AT&T, owner of DirecTV, signals full shift to Internet TV
“We’ve launched our last satellite,” John Donovan, CEO of AT&T Communications, said during a presentation to analysts.
This statement signals an expected shift in AT&T’s broadcasting strategy away from traditional cable and satellite delivery. Over the last 5 years, Over The Top live video streaming services, like AT&T’s DirecTV Now and Dish Network’s Sling TV, have picked up a growing segment of the viewing market that has been abandoning direct broadcast. According to a March, 2018, report by the Video Advertising Bureau, streaming-only audiences, which account for OTT viewers and streaming on-demand providers like Hulu and Netflix, tripled since 2013, when they began tracking the cord-cutting trend, to 14.1 million homes. While this still accounts for only 11% of viewing households, and a small segment of the overall industry landscape, where viewers subscribe to a combination of traditional and streaming services, the precipitous rise of those leaving cable and DBS has raised concerns for broadcasters and advertisers who have relied on this delivery model for over 7 decades.
For its part, AT&T’s acquisition of DirecTV had less to do with gaining dominance in the DBS market and more to do with its push to dominate both broadcasting content and distribution. According to Chris Wagner, managing partner at the consulting firm OTT Advisors, the real prize in the deal was assets like DirecTV’s NFL Sunday Ticket. However it is questionable whether DirecTV’s programming assets are worth the investment, given the falling numbers of subscribers, which create challenges for AT&T in its effort to recoup its investment. As pointed out in the blog Awful Announcing, the $1.5 billion per year contract AT&T has with the NFL requires a subscription pool that can sustain the $300+/season price tag through the end of 2022. While DirecTV has not officially released its subscriber numbers for NFL Sunday Ticket, AA reported a rumored 2 million subscribers. Forbes reported a similar number at the time the current contract was signed in 2014, raising questions about the value of this service for revenue or for retention.
While this is just one example, it points to a serious vulnerability in DBS’s programming assets. In the case of DirecTV’s NFL offerings, which have given it a market advantage to its rival Dish Network, AT&T faces competition from, of all sources, its partner, the NFL. The NFL now offers a competitive package directly to viewers for $49.99 per season with NFL Game Pass, threatening to cannibalize its NFL Sunday Ticket deal with DirecTV. However, AT&T seems to have seen the handwriting on the wall with such content deals, forcing a hard bargain with DirecTV’s sole competitor in the DBS market, Dish Network. The current contract impasse, resulted in the removal of HBO and Cinemax channels from Dish and its OTT service Sling TV. The stage for this was set not only in last summer’s contentious $47 billion AT&T-Time Warner merger, but in the meteoric rise of HBO’s own OTT service, HBO Now. Launching in December, 2015 with an estimated 800 thousand subscribers, by February, 2018, HBO Now reached the 5 million mark. While a small fraction of HBO’s 149 million subscribers worldwide, the rapid rise of its OTT service has given AT&T-Time Warner as view of what’s possible in the emerging cord-cutting viewership market.

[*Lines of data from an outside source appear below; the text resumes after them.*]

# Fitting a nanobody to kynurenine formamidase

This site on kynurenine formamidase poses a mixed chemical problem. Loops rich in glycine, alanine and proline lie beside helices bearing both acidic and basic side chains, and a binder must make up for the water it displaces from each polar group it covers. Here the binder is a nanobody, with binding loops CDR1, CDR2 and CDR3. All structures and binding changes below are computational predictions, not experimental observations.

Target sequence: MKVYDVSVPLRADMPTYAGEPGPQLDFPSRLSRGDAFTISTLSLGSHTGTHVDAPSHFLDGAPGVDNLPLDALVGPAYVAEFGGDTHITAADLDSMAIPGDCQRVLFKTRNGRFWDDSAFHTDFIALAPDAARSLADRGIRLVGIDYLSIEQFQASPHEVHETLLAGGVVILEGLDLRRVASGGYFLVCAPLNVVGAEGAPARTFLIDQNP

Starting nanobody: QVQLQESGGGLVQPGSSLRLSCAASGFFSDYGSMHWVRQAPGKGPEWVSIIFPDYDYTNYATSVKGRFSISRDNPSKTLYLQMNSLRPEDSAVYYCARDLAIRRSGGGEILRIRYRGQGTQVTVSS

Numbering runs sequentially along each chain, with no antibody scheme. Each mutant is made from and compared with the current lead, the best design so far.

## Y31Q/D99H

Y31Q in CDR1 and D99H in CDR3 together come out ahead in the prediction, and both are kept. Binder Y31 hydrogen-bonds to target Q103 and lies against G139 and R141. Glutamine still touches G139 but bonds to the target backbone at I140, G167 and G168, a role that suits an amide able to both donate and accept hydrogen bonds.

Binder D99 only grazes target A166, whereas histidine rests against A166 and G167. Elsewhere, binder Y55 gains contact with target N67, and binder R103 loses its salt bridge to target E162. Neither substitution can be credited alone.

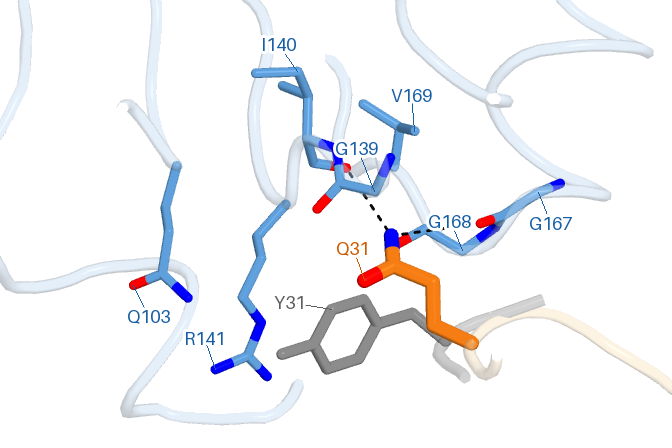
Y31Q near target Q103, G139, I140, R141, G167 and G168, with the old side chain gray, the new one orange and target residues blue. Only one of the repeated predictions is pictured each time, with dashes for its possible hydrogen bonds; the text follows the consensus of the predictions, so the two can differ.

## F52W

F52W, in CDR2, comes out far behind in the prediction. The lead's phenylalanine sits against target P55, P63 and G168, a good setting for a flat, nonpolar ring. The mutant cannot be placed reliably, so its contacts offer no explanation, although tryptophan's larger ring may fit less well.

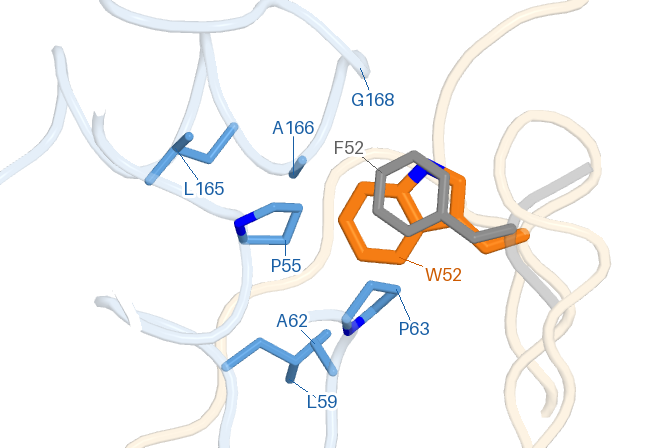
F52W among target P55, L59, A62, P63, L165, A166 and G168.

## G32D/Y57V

The shift in the broadcasting model has given traditional providers reason to pause. “In 2008, about 95 percent of total entertainment consumption was coming through linear broadcast constructs,” said John Stankey, CEO of AT&T’s Time Warner Media division. “Today, it’s about 55 percent. … It is really important that we position ourselves from a technical perspective to accommodate that.”